También damos gracias a Dios Todopoderoso por todo lo que se ha hecho, en estos meses de una emergencia sin precedentes, para ayudar, reconstruir y auxiliar. Pienso, en primer lugar, en aquellos que acogieron y alojaron al gran número de familias desplazadas, ancianos y jóvenes. ¡Qué difícil es abandonar el propio hogar y modo de vida! Damos las gracias a aquellos que han cuidado a las personas sin hogar, los huérfanos y los indigentes. Los sacerdotes y los religiosos y religiosas hicieron todo lo que pudieron. Mi agradecimiento para todos aquellos que habéis alojado y alimentado a los que buscaban refugio en las iglesias, conventos, casas parroquiales, y que seguís ayudando a los que todavía lo necesitan. Vosotros acreditáis a la Iglesia. Sois el orgullo de vuestra nación. Os doy las gracias a cada uno personalmente. Cuanto hicisteis por el más pequeño de los hermanos y hermanas de Cristo, lo hicisteis por él (cf. Mt 25,41).
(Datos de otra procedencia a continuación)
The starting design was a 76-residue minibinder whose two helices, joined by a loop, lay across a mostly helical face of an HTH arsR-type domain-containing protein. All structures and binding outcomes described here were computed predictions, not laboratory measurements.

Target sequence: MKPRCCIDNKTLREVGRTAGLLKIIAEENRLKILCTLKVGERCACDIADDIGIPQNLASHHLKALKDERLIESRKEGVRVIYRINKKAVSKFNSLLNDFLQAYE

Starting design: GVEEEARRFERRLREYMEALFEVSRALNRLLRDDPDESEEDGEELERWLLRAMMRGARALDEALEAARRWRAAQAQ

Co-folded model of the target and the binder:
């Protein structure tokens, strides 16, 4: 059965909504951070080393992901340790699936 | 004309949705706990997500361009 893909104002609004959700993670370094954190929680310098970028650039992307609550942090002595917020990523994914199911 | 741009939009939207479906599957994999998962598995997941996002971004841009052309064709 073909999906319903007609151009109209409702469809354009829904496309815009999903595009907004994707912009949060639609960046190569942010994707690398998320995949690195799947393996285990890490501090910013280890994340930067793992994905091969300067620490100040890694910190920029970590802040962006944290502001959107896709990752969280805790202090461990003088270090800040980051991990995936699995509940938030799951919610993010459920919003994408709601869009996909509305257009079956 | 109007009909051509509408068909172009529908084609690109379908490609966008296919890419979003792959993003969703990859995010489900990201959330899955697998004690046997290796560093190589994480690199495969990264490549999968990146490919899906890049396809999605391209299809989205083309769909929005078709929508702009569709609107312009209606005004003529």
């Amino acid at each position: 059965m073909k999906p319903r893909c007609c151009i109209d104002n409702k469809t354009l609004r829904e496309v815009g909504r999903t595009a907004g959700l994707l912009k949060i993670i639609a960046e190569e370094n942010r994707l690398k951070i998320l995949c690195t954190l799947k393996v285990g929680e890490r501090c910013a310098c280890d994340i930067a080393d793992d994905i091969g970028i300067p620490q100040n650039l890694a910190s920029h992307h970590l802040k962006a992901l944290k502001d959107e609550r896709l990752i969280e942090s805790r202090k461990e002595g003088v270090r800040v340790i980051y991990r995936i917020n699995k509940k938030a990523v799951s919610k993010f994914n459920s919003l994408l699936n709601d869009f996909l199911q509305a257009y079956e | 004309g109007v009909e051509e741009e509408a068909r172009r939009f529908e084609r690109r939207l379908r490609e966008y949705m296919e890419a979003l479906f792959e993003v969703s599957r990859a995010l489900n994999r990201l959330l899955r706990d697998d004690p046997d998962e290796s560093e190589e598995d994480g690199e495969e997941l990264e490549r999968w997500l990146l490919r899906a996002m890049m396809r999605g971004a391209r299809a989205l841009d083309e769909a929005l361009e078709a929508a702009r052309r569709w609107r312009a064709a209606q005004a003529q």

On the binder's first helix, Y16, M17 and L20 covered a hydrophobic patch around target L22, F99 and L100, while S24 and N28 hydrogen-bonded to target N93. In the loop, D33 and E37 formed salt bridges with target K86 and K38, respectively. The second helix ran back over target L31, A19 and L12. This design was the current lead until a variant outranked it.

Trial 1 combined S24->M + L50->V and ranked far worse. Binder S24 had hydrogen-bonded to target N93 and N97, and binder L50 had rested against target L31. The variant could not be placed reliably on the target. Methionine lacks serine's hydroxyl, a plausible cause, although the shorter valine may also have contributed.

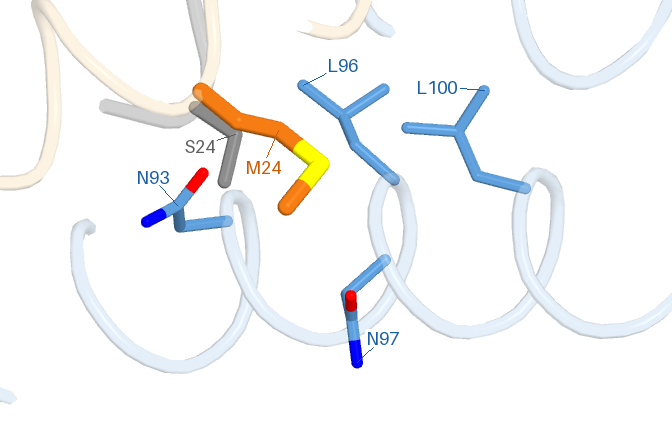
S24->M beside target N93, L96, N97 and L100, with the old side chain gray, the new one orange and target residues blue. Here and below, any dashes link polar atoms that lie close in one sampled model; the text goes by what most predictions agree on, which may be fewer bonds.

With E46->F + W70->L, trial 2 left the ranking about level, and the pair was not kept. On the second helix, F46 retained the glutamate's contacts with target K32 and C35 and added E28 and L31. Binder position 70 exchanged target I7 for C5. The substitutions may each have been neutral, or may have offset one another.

En esta Misa queremos también dar gracias a Dios por los hombres y mujeres de bien que llevaron a cabo las operaciones de rescate y socorro. Damos gracias por tantas personas que en todo el mundo dieron generosamente su tiempo, su dinero y sus recursos. Países, organizaciones y personas individuales en todo el mundo pusieron a los necesitados en primer lugar; es un ejemplo a seguir. Pido a los líderes de los gobiernos, a los organismos internacionales, a los benefactores y a las personas de buena voluntad que no cejen en su empeño. Es mucho lo que queda por hacer. Aunque ya no estén en los titulares de prensa, las necesidades continúan.
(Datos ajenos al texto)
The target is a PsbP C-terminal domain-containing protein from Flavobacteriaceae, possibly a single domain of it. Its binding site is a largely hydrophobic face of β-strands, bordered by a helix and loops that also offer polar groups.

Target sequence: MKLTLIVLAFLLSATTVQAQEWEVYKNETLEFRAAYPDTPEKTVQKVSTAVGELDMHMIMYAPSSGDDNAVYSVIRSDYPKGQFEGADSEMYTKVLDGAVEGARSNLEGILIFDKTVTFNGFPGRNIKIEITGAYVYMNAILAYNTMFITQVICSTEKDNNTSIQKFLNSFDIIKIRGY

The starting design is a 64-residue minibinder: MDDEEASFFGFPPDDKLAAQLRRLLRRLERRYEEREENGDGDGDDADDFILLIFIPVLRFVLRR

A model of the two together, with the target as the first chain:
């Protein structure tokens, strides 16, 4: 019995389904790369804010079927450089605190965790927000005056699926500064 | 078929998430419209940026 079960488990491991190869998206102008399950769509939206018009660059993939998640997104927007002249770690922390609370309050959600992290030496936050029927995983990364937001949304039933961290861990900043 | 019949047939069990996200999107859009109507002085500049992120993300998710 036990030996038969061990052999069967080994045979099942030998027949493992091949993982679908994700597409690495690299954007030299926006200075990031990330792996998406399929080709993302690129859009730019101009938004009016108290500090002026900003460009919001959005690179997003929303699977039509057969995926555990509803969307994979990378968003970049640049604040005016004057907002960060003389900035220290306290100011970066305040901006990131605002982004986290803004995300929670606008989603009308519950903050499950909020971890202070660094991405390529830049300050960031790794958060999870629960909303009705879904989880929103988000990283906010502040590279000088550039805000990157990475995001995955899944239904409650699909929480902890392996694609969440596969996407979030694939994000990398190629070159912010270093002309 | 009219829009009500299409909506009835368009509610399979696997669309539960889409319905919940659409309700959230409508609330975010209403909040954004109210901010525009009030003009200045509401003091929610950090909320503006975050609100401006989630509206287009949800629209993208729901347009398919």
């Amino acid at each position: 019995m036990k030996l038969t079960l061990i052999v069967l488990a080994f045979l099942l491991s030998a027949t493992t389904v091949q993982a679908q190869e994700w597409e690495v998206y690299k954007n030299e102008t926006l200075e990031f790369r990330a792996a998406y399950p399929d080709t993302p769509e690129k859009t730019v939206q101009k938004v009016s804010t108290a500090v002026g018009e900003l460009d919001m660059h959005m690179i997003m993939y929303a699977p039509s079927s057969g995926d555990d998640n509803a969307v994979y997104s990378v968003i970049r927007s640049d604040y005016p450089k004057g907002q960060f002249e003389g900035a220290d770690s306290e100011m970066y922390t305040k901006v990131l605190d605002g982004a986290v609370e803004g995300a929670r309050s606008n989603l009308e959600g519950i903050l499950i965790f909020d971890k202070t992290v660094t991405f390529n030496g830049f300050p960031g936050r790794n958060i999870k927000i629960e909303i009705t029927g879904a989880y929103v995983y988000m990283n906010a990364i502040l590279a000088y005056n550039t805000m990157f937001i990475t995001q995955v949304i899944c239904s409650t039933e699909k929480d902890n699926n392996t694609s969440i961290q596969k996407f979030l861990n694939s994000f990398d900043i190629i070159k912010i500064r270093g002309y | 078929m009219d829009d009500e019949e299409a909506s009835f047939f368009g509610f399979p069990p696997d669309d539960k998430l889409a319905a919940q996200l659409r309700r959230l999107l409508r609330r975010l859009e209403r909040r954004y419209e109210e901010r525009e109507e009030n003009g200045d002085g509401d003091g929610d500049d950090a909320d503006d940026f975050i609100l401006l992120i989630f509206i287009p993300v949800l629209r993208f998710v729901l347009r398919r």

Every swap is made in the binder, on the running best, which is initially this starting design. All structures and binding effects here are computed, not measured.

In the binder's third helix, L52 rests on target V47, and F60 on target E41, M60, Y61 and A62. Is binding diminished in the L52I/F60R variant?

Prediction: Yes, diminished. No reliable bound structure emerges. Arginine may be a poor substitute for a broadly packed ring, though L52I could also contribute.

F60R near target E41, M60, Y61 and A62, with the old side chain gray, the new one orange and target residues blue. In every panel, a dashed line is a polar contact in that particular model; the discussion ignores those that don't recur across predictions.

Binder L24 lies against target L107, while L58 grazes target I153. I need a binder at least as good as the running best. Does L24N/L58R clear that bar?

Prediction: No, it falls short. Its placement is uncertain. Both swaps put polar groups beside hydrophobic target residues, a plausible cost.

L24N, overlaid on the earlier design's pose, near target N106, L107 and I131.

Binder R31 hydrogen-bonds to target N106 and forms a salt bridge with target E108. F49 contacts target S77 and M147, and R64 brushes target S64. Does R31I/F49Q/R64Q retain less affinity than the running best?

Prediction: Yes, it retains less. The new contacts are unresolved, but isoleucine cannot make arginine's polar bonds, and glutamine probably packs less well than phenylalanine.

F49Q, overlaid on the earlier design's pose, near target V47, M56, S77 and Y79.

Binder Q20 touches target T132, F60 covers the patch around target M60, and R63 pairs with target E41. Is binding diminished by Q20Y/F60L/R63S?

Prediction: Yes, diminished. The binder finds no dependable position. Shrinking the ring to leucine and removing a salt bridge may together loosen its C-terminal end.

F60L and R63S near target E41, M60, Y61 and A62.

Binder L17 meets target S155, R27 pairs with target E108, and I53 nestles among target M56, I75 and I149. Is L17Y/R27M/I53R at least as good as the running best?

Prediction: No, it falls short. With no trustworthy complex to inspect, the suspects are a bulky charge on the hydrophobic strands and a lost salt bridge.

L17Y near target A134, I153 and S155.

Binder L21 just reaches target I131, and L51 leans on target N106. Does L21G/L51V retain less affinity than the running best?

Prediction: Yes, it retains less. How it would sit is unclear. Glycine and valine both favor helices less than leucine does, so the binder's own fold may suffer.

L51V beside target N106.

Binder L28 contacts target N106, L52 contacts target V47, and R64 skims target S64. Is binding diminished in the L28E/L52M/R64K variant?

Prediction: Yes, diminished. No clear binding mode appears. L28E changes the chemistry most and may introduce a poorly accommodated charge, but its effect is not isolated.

La primera lectura de hoy, tomada de la Carta a los Hebreos, nos insta a ser firmes en nuestra fe, a perseverar, a acercarnos con confianza al trono de la gracia de Dios (cf. Hb 4,16). Estas palabras tienen una resonancia especial en este lugar. En medio de un gran sufrimiento, vosotros no dejasteis nunca de confesar la victoria de la cruz, el triunfo del amor de Dios. Habéis visto el poder de ese amor en la generosidad de tantas personas y pequeños milagros de bondad. Pero también habéis visto, en la especulación, el saqueo y las respuestas fallidas a este gran drama humano, tantos signos trágicos de la maldad de la que Cristo vino a salvarnos. Oremos para que también esto nos lleve a una mayor confianza en el poder de la gracia de Dios para vencer el pecado y el egoísmo. Oremos en particular para que todos sean más sensibles al grito de nuestros hermanos y hermanas necesitados. Oremos para que se rechace toda forma de injusticia y corrupción que, robando a los pobres, envenenan las raíces mismas de la sociedad.

Queridos hermanos y hermanas, en esta dura prueba habéis sentido la gracia de Dios de una manera especial a través de la presencia y el cuidado amoroso de la Santísima Virgen María, Nuestra Señora del Perpetuo Socorro. Ella es nuestra Madre. Que os ayude a perseverar en la fe y la esperanza, y a atender a todos los necesitados. Que ella, junto con los santos Lorenzo Ruiz y Pedro Calungsod, y todos los demás santos, siga implorando la misericordia de Dios y la amorosa compasión para este país y para todo el amado pueblo filipino. Amén.